Start at the line containing "Arg59 to Gln and" and transcribe every line exactly through the end of the records below, and only those lines.

(Supplied data Opens)

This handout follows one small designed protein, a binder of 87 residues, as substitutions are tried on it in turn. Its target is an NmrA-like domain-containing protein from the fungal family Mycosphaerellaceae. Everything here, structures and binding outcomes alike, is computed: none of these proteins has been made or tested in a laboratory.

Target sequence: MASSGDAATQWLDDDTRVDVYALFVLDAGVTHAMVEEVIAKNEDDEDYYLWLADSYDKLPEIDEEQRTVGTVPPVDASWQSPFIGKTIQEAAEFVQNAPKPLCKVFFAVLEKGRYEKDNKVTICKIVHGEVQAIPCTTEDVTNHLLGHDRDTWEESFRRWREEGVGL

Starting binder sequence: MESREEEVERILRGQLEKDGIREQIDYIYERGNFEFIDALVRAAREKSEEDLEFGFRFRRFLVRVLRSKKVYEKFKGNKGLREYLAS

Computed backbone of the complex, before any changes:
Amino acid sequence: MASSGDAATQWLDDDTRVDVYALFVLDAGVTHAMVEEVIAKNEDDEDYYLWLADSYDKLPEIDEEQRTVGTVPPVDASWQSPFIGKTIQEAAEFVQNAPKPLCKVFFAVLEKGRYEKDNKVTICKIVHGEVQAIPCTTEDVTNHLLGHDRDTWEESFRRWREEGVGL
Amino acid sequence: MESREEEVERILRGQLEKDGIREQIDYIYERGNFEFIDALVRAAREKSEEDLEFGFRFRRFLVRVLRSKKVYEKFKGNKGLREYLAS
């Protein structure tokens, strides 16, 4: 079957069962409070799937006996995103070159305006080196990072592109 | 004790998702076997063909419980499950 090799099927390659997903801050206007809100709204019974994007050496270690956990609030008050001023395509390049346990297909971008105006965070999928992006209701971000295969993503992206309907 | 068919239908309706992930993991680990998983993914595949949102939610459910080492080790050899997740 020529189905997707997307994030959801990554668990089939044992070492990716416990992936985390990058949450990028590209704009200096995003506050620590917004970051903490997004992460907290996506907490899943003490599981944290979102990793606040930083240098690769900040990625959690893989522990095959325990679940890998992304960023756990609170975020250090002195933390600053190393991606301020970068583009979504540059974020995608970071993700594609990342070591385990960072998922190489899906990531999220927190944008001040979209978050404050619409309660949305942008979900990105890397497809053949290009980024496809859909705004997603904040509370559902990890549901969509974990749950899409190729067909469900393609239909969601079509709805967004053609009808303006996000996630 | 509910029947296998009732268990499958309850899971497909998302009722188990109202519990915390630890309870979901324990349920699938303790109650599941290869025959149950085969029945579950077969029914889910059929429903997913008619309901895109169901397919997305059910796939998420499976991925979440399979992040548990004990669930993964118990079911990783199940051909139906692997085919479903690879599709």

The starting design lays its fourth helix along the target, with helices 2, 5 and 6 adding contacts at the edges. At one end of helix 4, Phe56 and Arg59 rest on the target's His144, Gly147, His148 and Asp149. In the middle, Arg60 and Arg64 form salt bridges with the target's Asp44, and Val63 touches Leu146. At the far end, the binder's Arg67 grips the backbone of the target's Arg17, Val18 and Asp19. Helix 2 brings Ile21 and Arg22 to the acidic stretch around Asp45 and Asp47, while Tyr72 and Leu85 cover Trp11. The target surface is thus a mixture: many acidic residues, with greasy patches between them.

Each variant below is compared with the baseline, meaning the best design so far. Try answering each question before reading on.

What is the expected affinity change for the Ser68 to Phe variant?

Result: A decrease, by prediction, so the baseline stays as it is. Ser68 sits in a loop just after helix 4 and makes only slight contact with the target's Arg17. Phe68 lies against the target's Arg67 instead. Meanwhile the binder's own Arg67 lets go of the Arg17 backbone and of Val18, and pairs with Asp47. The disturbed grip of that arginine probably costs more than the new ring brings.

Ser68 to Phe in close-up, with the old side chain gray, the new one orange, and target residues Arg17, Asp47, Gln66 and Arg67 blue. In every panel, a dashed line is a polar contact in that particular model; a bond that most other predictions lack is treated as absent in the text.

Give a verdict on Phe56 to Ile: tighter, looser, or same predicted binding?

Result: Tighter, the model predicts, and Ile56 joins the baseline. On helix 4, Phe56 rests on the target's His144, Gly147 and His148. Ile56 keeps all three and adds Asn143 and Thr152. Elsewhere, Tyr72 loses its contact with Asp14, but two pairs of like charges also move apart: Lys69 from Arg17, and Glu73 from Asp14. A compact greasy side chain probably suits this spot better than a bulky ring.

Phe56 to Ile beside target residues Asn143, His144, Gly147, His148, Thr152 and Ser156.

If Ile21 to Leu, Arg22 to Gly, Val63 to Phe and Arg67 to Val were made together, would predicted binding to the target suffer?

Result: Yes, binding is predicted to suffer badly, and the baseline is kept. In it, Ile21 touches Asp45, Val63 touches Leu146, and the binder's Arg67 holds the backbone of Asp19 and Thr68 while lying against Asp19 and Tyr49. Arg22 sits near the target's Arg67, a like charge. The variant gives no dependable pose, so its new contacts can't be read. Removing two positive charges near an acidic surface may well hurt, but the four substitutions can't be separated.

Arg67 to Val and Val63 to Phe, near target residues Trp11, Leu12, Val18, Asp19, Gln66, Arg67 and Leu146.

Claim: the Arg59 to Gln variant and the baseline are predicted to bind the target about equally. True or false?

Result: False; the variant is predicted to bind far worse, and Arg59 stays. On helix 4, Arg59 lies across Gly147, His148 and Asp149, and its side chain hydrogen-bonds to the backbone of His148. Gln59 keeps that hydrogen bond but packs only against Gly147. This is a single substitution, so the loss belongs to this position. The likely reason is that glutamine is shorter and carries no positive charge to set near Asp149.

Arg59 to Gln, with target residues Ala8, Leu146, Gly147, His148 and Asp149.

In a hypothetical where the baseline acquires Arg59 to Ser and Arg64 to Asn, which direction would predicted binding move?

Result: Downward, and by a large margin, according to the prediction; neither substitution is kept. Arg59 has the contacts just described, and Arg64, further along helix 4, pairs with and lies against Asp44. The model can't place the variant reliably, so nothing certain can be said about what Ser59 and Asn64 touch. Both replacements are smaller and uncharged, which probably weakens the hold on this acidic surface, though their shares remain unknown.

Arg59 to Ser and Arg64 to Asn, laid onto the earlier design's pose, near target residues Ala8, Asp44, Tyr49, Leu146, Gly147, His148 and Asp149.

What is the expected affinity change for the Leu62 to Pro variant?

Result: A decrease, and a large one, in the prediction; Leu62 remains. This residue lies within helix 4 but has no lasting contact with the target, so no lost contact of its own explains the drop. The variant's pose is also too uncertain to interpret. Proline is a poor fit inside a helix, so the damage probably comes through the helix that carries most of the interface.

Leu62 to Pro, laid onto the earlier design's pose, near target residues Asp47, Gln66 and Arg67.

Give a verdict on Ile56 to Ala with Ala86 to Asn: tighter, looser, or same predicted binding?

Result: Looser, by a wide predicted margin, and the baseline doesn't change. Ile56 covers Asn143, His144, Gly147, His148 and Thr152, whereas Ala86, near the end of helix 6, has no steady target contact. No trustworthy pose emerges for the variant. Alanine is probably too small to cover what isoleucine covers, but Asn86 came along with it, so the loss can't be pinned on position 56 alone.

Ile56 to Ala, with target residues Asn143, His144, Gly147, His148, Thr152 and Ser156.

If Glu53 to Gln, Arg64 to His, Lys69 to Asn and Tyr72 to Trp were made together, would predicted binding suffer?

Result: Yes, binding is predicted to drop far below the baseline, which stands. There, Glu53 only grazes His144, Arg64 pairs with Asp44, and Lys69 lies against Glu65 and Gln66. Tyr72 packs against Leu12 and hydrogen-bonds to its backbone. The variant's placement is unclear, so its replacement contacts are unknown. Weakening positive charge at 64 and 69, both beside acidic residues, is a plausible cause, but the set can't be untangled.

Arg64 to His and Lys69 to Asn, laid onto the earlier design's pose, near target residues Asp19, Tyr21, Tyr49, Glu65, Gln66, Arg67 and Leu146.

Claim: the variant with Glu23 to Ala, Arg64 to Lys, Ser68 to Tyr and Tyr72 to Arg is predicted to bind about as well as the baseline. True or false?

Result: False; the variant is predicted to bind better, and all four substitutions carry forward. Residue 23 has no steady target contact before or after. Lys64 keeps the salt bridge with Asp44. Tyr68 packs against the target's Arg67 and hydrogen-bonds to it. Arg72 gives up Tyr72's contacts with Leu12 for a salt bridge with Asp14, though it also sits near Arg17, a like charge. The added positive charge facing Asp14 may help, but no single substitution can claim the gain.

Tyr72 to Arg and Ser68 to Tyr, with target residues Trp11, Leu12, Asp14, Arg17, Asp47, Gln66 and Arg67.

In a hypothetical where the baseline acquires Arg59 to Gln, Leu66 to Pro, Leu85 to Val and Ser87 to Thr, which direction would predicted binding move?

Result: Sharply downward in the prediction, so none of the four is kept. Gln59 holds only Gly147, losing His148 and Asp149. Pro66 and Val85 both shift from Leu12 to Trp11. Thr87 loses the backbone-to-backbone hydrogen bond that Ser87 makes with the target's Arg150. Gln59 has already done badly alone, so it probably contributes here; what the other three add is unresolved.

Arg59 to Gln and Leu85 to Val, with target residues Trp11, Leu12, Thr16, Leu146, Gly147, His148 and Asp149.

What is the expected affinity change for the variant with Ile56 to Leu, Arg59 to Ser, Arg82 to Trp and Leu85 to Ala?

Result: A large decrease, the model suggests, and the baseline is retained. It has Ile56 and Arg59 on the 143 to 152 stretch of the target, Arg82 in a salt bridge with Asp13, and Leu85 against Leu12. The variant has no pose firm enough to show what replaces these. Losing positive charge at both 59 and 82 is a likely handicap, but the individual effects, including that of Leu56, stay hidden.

(Supplied data Closes)

# Result for this exercise:
Arg59 to Gln and Leu85 to Val, with target residues Trp11, Leu12, Thr16, Leu146, Gly147, His148 and Asp149.

What is the expected affinity change for the variant with Ile56 to Leu, Arg59 to Ser, Arg82 to Trp and Leu85 to Ala?

Result: A large decrease, the model suggests, and the baseline is retained. It has Ile56 and Arg59 on the 143 to 152 stretch of the target, Arg82 in a salt bridge with Asp13, and Leu85 against Leu12. The variant has no pose firm enough to show what replaces these. Losing positive charge at both 59 and 82 is a likely handicap, but the individual effects, including that of Leu56, stay hidden.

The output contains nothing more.